PAYMENTS TO contractors in cases where a substantial portion of the required work has not been done, are being halted by the Parish Councils, Jamaica Labour Party mayors said yesterday.

Mayors from the 12 Parish Councils controlled by the JLP, who attended yesterday's second meeting of the party's Council of Mayors, at the Knutsford Court Hotel, New Kingston, said they had been investigating submissions made to them for payments. They said that in areas where their investigations revealed that "a substantial amount" of the work had not been done, they were stopping payment until the matter was fully resolved.

The meeting was told that at least one Mayor had been warned by the police that there was a threat on his life for stopping payments. Edward Seaga, the JLP leader, would not disclose the name of the Mayor, but said that the person would make his own public declaration soon.

COMPUTERS MISSING

Councillor Delroy Giscombe, Mayor of St. Ann's Bay, reported that his Council was still unable to locate five computers, with important data, which disappeared from the Council office after the recent Local Government Elections. Mayor Giscombe said that their disappearance had cost the Council vital information on contracts and payments and was hampering its investigations.

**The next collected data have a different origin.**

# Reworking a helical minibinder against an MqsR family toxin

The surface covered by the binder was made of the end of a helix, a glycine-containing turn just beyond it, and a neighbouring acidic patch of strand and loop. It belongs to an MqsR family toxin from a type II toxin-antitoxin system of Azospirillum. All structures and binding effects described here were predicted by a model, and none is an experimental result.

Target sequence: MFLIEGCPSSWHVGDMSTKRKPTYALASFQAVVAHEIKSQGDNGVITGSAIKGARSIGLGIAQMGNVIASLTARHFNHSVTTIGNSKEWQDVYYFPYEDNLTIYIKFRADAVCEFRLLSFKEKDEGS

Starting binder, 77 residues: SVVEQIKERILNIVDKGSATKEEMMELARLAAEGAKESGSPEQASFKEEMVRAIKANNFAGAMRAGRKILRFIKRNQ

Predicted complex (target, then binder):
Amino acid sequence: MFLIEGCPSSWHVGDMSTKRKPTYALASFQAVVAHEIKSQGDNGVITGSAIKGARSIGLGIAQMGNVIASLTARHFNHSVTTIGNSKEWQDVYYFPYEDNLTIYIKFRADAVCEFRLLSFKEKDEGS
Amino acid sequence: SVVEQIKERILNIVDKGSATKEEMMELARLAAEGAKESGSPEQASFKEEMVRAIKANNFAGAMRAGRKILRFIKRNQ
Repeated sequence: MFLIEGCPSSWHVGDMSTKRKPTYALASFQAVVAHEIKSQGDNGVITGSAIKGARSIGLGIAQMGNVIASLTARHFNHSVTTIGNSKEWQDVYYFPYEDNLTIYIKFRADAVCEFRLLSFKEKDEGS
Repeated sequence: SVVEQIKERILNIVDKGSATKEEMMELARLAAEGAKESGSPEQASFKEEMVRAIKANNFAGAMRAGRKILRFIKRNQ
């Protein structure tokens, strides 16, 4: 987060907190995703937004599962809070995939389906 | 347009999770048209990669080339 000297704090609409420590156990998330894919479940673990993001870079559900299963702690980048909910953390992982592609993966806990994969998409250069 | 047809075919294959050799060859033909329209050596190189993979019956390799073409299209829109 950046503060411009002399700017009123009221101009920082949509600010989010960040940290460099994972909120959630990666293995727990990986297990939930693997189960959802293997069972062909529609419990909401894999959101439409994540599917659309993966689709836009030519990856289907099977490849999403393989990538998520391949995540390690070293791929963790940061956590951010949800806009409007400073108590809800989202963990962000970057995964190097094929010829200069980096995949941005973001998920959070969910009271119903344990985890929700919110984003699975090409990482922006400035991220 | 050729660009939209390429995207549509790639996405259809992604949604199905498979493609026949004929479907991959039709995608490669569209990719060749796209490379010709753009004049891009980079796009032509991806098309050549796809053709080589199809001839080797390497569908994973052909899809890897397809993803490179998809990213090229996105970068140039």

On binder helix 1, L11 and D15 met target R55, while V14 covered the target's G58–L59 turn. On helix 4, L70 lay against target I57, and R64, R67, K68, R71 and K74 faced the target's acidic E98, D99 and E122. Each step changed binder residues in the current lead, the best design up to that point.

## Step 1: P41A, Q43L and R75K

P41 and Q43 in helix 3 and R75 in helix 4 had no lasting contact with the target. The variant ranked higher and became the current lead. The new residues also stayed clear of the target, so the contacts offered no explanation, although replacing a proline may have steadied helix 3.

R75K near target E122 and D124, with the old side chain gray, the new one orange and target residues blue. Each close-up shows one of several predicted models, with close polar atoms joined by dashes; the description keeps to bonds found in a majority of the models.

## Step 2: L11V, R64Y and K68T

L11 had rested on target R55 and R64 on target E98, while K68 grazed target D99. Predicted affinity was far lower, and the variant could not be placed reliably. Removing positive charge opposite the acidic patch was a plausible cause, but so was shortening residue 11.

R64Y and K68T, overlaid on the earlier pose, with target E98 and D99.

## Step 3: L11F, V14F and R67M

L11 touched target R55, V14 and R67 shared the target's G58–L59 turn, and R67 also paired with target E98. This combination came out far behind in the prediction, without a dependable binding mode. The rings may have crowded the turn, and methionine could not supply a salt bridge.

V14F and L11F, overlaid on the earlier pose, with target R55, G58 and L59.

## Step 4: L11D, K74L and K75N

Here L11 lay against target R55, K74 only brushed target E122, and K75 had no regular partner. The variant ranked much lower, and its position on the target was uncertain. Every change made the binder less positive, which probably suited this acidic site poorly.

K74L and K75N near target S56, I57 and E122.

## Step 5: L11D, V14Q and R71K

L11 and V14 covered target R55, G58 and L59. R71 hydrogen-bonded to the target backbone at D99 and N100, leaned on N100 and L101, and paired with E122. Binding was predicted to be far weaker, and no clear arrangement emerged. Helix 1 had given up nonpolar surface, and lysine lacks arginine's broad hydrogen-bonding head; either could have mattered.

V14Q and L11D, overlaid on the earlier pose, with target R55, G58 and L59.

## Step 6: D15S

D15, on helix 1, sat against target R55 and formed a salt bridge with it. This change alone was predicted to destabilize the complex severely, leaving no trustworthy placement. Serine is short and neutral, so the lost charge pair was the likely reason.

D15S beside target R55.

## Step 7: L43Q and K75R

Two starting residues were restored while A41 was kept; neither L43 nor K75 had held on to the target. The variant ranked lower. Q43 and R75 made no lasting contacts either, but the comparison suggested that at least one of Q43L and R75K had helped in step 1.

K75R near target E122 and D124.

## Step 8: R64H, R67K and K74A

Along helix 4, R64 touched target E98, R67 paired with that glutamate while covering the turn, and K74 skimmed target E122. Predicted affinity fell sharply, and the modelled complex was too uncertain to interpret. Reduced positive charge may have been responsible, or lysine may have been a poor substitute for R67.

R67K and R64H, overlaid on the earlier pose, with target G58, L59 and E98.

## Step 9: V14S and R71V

In mid-July, the computers were discovered missing from the offices of the Council's Roads and Works Department. They were removed despite the presence of two watchmen employed by the Council. Detectives from the St. Ann's Bay CIB said they saw no sign of forced entry and they were not ruling out the possibility of "an inside job."

The mayors expressed concern about the poor collection of solid waste in their parishes.

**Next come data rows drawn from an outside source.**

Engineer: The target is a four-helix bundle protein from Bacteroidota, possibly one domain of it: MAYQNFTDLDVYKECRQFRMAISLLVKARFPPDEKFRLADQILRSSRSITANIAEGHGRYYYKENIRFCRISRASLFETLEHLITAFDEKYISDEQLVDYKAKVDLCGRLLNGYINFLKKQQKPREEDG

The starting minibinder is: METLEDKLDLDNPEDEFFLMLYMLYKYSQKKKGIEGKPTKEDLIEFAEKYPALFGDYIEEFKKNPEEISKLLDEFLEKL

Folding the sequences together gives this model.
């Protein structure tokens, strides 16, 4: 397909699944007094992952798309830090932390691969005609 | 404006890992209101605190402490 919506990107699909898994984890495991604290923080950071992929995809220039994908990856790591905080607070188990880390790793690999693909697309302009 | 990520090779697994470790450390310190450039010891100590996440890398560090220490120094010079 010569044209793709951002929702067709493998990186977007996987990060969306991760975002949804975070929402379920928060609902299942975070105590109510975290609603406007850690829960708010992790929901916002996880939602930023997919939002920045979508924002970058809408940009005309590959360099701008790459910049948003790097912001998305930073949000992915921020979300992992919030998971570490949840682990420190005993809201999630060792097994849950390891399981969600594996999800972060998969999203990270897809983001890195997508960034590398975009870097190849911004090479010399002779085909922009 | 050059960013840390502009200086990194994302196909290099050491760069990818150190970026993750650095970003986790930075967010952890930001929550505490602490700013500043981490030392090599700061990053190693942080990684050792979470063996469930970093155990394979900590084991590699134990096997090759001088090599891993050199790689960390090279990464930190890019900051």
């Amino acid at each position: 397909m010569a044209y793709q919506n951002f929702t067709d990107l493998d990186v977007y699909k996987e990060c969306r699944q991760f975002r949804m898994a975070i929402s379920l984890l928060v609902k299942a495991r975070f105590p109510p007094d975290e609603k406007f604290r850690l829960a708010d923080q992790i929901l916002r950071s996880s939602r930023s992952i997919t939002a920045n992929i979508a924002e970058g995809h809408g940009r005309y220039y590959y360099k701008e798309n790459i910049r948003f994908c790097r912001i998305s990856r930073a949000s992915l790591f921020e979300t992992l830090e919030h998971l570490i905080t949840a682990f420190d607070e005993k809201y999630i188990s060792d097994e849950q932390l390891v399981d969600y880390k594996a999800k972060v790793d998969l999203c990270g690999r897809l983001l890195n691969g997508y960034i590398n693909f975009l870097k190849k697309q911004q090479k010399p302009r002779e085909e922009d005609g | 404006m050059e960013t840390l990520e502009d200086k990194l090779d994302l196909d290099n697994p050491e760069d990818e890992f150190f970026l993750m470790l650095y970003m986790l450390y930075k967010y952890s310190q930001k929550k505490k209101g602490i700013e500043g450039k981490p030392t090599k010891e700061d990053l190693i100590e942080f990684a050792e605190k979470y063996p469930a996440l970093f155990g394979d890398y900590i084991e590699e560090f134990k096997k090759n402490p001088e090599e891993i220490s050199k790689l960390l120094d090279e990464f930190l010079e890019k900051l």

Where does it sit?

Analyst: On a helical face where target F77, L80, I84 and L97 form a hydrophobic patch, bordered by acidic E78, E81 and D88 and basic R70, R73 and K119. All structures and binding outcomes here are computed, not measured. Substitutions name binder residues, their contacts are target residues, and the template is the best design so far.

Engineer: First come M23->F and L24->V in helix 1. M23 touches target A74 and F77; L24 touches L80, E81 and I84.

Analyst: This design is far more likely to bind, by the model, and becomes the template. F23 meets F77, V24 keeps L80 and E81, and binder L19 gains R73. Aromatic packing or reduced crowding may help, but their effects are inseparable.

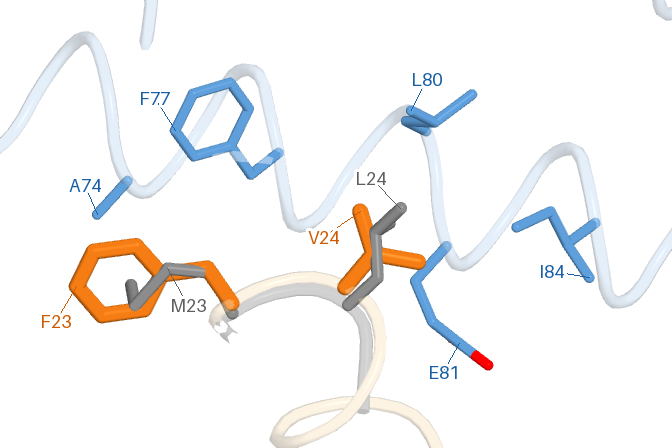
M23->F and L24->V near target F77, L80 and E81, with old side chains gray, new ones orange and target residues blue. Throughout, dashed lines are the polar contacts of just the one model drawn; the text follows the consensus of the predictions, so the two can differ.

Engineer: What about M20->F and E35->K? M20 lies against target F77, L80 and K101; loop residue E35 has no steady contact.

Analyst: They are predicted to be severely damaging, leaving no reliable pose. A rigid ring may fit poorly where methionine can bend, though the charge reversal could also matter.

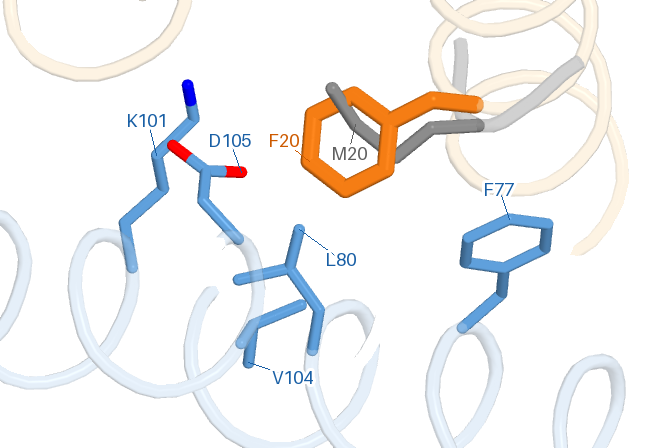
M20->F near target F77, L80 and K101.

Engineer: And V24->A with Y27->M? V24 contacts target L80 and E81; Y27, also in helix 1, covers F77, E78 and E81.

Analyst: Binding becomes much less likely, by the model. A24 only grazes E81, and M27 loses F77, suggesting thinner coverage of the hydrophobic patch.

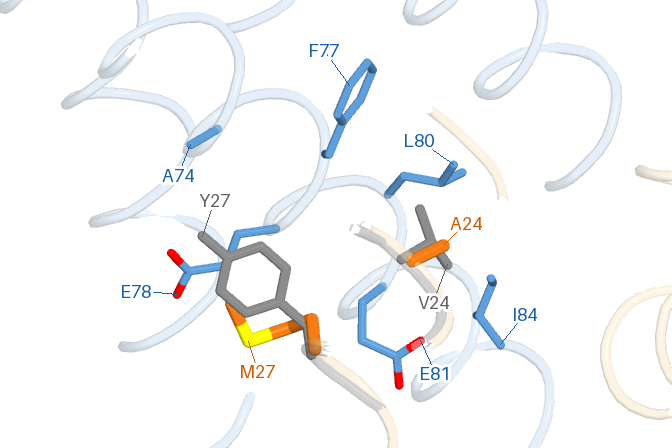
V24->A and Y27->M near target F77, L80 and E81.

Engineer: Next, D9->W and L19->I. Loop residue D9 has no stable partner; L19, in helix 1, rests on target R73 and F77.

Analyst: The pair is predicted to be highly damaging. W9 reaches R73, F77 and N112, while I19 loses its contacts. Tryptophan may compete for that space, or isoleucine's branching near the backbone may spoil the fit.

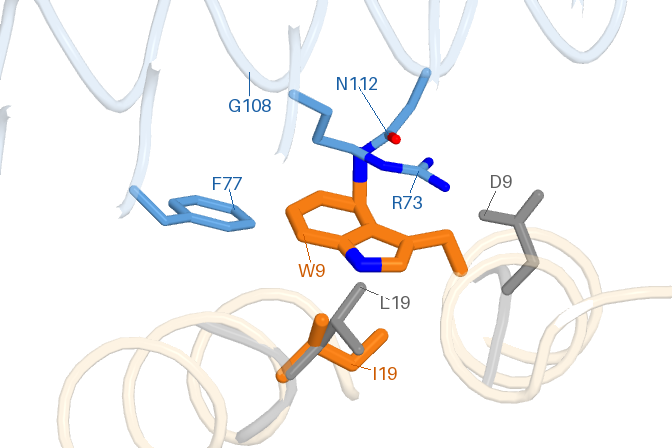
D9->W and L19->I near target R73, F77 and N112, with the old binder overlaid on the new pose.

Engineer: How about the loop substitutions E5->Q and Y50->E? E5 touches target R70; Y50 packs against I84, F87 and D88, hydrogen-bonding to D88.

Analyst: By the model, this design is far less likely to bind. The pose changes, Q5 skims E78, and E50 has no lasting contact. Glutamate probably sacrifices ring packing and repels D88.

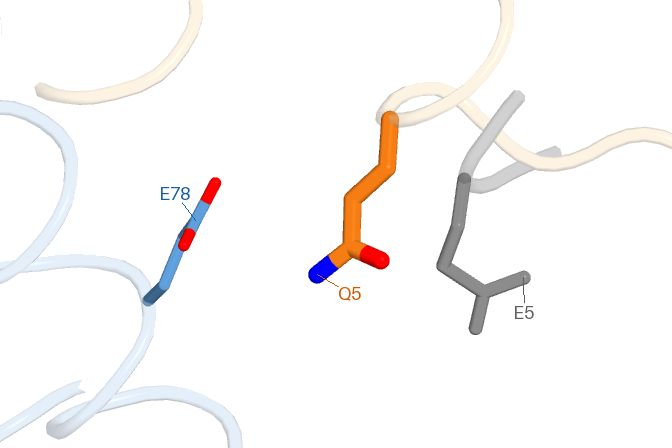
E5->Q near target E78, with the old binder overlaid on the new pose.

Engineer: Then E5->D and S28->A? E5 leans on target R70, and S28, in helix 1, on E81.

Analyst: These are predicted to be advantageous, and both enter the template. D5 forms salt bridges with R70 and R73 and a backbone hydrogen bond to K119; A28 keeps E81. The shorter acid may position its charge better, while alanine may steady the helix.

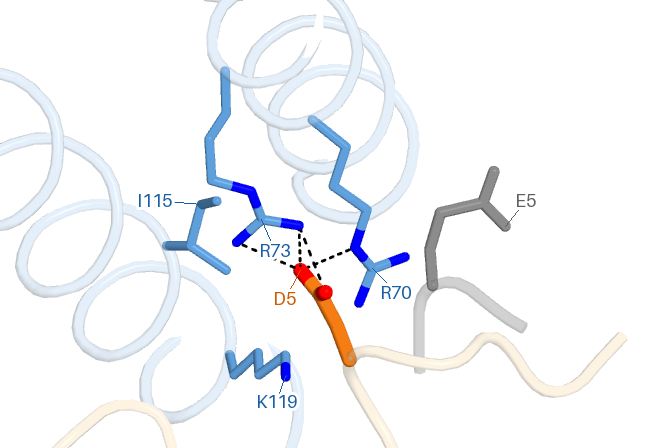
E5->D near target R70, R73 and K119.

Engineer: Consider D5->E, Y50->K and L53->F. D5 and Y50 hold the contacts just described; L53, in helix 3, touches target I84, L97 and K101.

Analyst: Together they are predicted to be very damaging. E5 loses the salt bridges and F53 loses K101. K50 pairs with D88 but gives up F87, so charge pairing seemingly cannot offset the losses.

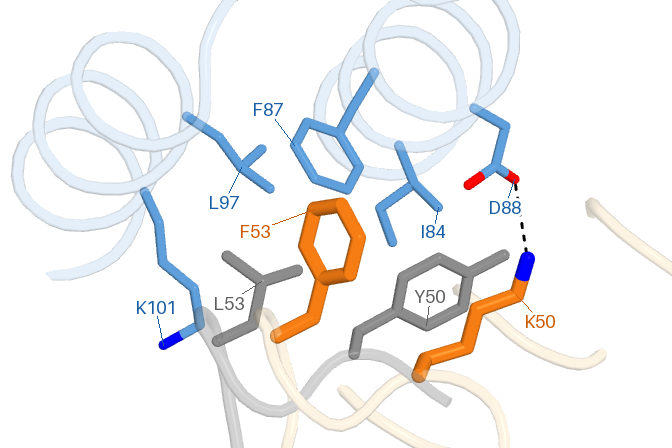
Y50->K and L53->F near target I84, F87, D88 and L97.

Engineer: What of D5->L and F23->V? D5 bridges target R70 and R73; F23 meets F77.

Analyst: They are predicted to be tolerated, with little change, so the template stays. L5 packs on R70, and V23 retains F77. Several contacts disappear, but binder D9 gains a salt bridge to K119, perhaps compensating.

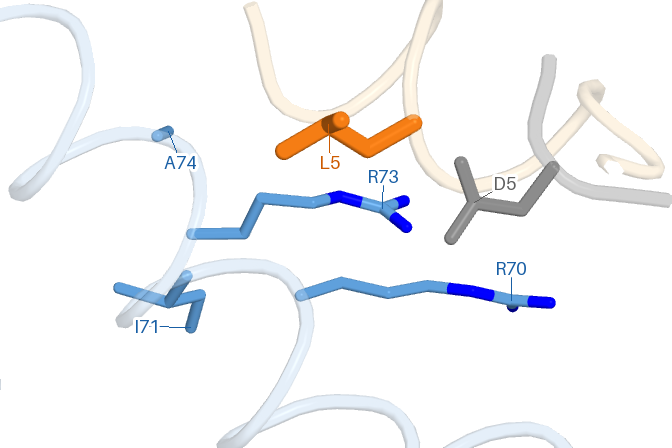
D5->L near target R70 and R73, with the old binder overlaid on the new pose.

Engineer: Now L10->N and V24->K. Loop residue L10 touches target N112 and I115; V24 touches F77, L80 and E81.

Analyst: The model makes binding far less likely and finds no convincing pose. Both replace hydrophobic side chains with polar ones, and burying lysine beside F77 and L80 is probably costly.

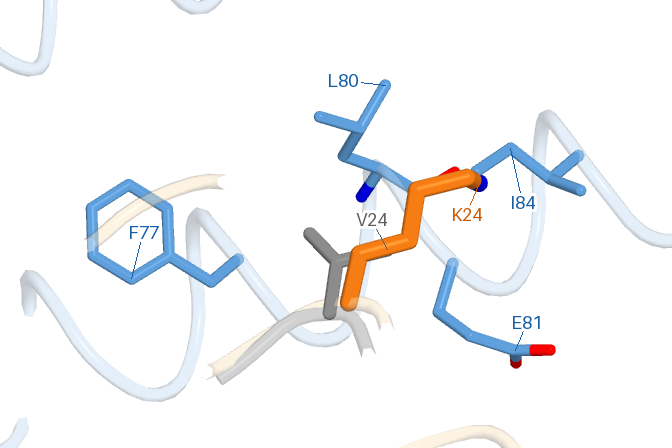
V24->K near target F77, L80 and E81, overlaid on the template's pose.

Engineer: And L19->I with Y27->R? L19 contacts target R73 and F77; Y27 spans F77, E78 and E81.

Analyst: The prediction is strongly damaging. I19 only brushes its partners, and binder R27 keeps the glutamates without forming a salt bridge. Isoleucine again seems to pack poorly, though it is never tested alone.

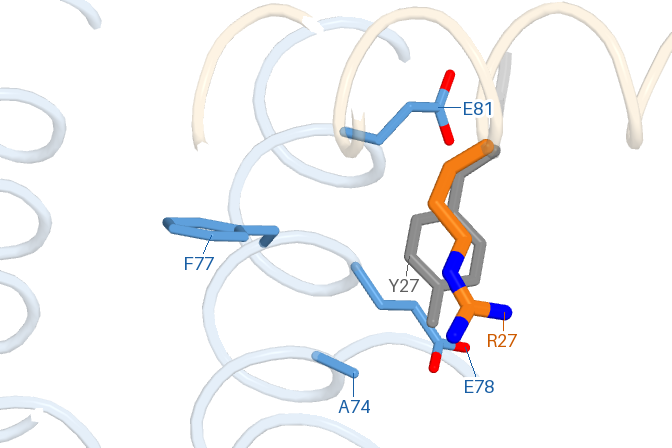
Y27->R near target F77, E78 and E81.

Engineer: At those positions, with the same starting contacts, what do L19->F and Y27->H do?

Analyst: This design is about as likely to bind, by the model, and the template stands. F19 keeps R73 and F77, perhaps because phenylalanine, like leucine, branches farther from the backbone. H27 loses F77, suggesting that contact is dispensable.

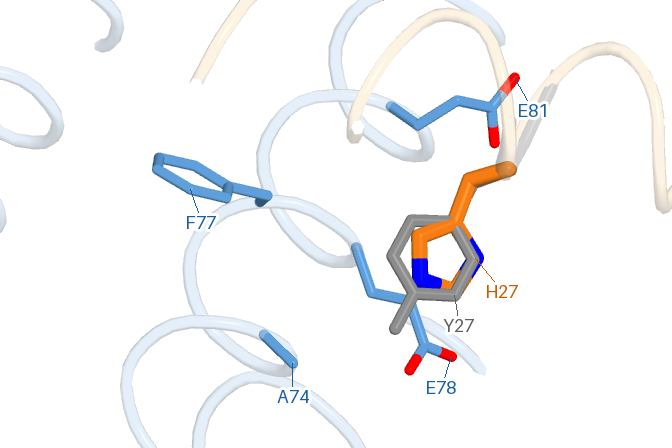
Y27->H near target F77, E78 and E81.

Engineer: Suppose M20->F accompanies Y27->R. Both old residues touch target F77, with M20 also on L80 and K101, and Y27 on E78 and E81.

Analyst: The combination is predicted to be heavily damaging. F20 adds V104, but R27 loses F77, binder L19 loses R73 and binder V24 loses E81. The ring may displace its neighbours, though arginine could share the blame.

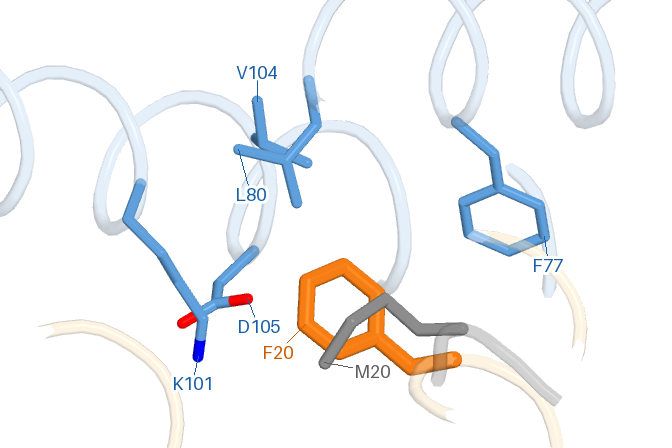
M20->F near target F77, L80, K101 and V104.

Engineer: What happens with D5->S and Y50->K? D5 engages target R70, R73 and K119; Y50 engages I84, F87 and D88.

They were concerned that major towns were still suffering from a system of poor garbage collection which, they have said, they are ill-equipped to deal with.

The mayors have blamed the garbage collection problems on the inefficiency of the National Solid Waste Management Agency (NSWMA) and its regional bodies, North Eastern Parks and Markets (NEPM), Western Parks and Markets (WPM) and Southern Parks and Markets (SPM), which they have accused of being derelict in the carrying out of their duties.

The mayors drafted an agenda of work which they plan to have accomplished in the first year of their administration, for presentation to their respective councils.

Note was also taken of the decision last week by the NSWMA to suspend the contracts of private contractors who were employed by the MPM, a decision which has led to delayed collection of garbage in Kingston and St. Andrew.

Mr. Seaga reiterated his charge to the mayors at their retreat at the end of June to, "root out corruption."

The next meeting of the JLP's Mayors' Council will be on September 27 in Montego Bay.